Assignment =>
Entries follow. Give back exactly the lines starting at the one containing "Problem: Binder Phe49, in" and ending at the one containing "Solution: Computed binding", and no other lines.
##### Supplied material
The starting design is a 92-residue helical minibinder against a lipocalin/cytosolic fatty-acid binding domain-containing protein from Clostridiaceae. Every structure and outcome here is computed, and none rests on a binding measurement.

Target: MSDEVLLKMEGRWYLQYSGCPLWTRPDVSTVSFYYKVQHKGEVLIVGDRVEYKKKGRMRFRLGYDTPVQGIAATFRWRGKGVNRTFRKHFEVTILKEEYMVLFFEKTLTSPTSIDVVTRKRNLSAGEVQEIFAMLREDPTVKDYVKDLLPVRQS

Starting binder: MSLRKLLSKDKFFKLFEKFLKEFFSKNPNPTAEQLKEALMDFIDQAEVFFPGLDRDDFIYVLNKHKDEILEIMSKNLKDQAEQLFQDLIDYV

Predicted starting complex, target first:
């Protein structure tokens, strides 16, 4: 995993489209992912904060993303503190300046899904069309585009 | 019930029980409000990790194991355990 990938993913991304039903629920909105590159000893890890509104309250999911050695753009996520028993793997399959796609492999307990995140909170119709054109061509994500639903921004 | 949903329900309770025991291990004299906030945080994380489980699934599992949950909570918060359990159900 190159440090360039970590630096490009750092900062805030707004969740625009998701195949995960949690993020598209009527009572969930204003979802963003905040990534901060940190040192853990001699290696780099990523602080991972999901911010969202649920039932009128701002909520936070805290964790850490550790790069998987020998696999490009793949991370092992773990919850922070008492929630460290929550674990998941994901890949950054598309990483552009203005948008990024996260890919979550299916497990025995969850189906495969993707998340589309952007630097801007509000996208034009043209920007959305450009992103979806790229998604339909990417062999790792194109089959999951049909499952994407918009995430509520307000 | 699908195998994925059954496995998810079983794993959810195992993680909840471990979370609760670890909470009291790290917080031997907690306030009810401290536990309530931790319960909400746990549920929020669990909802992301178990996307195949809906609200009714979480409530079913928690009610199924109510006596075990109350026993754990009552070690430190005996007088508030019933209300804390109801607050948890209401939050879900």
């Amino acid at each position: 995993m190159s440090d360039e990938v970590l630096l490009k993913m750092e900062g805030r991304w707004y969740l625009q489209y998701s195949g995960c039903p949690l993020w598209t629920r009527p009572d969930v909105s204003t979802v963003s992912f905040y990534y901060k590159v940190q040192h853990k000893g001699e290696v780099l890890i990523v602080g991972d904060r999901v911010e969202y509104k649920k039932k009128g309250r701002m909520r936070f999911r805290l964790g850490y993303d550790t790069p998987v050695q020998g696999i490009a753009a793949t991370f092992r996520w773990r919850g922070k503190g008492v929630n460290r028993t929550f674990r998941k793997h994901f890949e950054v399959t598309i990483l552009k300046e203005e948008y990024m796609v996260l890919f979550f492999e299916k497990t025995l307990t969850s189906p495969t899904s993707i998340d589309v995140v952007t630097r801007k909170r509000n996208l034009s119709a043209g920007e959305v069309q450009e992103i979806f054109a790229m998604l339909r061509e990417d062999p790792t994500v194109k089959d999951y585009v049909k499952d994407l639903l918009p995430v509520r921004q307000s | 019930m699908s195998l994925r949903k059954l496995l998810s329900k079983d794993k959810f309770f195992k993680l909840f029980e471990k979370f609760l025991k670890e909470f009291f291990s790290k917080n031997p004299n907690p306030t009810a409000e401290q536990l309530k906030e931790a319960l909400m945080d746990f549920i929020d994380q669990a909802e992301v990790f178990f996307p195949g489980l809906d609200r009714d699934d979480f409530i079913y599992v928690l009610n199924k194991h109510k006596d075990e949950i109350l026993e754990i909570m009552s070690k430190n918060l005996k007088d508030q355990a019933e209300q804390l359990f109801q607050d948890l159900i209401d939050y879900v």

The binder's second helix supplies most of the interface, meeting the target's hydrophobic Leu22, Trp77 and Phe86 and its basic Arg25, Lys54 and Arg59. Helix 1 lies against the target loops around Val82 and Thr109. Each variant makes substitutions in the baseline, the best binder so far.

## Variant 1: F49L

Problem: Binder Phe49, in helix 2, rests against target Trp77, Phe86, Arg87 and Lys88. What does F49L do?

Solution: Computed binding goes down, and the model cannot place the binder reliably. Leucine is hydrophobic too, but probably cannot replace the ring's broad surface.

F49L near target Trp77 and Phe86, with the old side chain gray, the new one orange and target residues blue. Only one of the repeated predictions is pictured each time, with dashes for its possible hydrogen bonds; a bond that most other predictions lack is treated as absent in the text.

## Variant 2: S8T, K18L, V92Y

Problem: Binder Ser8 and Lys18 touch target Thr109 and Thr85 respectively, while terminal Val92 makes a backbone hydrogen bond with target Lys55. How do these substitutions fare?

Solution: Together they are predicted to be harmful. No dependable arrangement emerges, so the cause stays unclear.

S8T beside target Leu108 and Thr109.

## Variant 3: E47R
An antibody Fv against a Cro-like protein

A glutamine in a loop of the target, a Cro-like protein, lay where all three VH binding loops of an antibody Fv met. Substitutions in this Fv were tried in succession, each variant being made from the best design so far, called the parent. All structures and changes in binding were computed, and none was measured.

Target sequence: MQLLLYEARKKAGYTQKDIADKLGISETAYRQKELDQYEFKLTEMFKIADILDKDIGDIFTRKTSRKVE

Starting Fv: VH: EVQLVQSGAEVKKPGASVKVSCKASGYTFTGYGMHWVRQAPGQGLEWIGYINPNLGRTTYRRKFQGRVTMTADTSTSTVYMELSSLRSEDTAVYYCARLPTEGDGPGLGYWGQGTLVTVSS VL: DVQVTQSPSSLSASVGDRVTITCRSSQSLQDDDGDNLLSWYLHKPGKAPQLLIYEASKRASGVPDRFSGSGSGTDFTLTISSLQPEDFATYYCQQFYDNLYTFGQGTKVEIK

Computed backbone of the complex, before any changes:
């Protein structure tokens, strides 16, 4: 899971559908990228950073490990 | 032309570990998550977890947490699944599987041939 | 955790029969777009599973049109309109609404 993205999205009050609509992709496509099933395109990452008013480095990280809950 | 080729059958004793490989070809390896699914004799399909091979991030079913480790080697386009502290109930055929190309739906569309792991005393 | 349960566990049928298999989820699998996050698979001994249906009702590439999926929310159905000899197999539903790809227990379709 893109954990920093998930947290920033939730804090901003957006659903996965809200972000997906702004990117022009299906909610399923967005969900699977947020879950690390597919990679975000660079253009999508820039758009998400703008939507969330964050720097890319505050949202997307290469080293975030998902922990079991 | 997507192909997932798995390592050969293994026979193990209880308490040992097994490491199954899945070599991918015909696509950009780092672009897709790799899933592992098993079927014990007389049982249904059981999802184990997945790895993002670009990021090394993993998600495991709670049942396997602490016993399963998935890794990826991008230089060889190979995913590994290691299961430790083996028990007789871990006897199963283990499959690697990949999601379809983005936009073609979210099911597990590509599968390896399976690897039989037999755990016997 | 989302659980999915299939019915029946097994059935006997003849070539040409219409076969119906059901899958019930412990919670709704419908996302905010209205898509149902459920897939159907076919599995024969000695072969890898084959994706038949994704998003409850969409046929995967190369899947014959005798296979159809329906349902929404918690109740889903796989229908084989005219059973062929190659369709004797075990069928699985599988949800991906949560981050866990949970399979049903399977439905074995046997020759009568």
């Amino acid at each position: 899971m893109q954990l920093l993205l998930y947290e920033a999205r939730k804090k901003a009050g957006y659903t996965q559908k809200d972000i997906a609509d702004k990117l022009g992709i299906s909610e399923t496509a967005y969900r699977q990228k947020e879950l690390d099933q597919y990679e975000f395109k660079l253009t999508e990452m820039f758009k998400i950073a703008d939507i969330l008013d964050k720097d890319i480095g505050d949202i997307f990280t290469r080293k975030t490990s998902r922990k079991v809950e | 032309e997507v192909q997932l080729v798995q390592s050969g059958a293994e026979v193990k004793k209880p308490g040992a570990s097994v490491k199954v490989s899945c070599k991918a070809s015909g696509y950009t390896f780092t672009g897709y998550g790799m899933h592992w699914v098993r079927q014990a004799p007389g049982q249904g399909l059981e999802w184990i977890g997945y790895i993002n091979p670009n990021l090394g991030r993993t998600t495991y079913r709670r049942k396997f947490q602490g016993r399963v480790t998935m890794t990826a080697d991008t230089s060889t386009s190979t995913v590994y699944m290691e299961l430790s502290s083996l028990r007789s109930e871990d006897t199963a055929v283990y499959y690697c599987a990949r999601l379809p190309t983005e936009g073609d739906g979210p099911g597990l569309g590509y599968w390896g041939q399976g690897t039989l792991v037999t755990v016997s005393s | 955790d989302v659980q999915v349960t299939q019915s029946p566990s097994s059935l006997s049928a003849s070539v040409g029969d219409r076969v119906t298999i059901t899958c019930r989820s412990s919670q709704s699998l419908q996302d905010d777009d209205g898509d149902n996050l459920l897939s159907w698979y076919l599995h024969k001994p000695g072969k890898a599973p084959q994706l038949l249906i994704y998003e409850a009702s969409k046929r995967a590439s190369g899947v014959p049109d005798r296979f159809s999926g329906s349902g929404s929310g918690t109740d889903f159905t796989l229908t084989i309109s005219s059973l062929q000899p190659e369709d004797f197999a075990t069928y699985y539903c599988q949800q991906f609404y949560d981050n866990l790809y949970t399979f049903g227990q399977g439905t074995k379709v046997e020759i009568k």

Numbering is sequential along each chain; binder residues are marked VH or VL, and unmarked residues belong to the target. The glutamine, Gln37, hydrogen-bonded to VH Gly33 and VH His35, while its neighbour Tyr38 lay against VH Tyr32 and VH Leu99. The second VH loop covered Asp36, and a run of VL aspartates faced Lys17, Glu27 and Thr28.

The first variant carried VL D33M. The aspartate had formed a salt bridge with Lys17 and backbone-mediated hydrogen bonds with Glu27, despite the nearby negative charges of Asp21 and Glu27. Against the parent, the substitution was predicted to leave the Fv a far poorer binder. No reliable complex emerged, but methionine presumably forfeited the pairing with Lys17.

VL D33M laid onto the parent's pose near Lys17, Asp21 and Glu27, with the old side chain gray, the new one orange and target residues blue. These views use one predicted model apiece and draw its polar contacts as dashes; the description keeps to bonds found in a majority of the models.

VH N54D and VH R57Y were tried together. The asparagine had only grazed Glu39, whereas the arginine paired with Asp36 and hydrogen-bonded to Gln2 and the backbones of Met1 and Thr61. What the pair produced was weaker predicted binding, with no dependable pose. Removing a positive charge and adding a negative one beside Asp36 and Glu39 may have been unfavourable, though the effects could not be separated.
##########
Answer for the task =>
Problem: Binder Phe49, in helix 2, rests against target Trp77, Phe86, Arg87 and Lys88. What does F49L do?

Solution: Computed binding goes down, and the model cannot place the binder reliably. Leucine is hydrophobic too, but probably cannot replace the ring's broad surface.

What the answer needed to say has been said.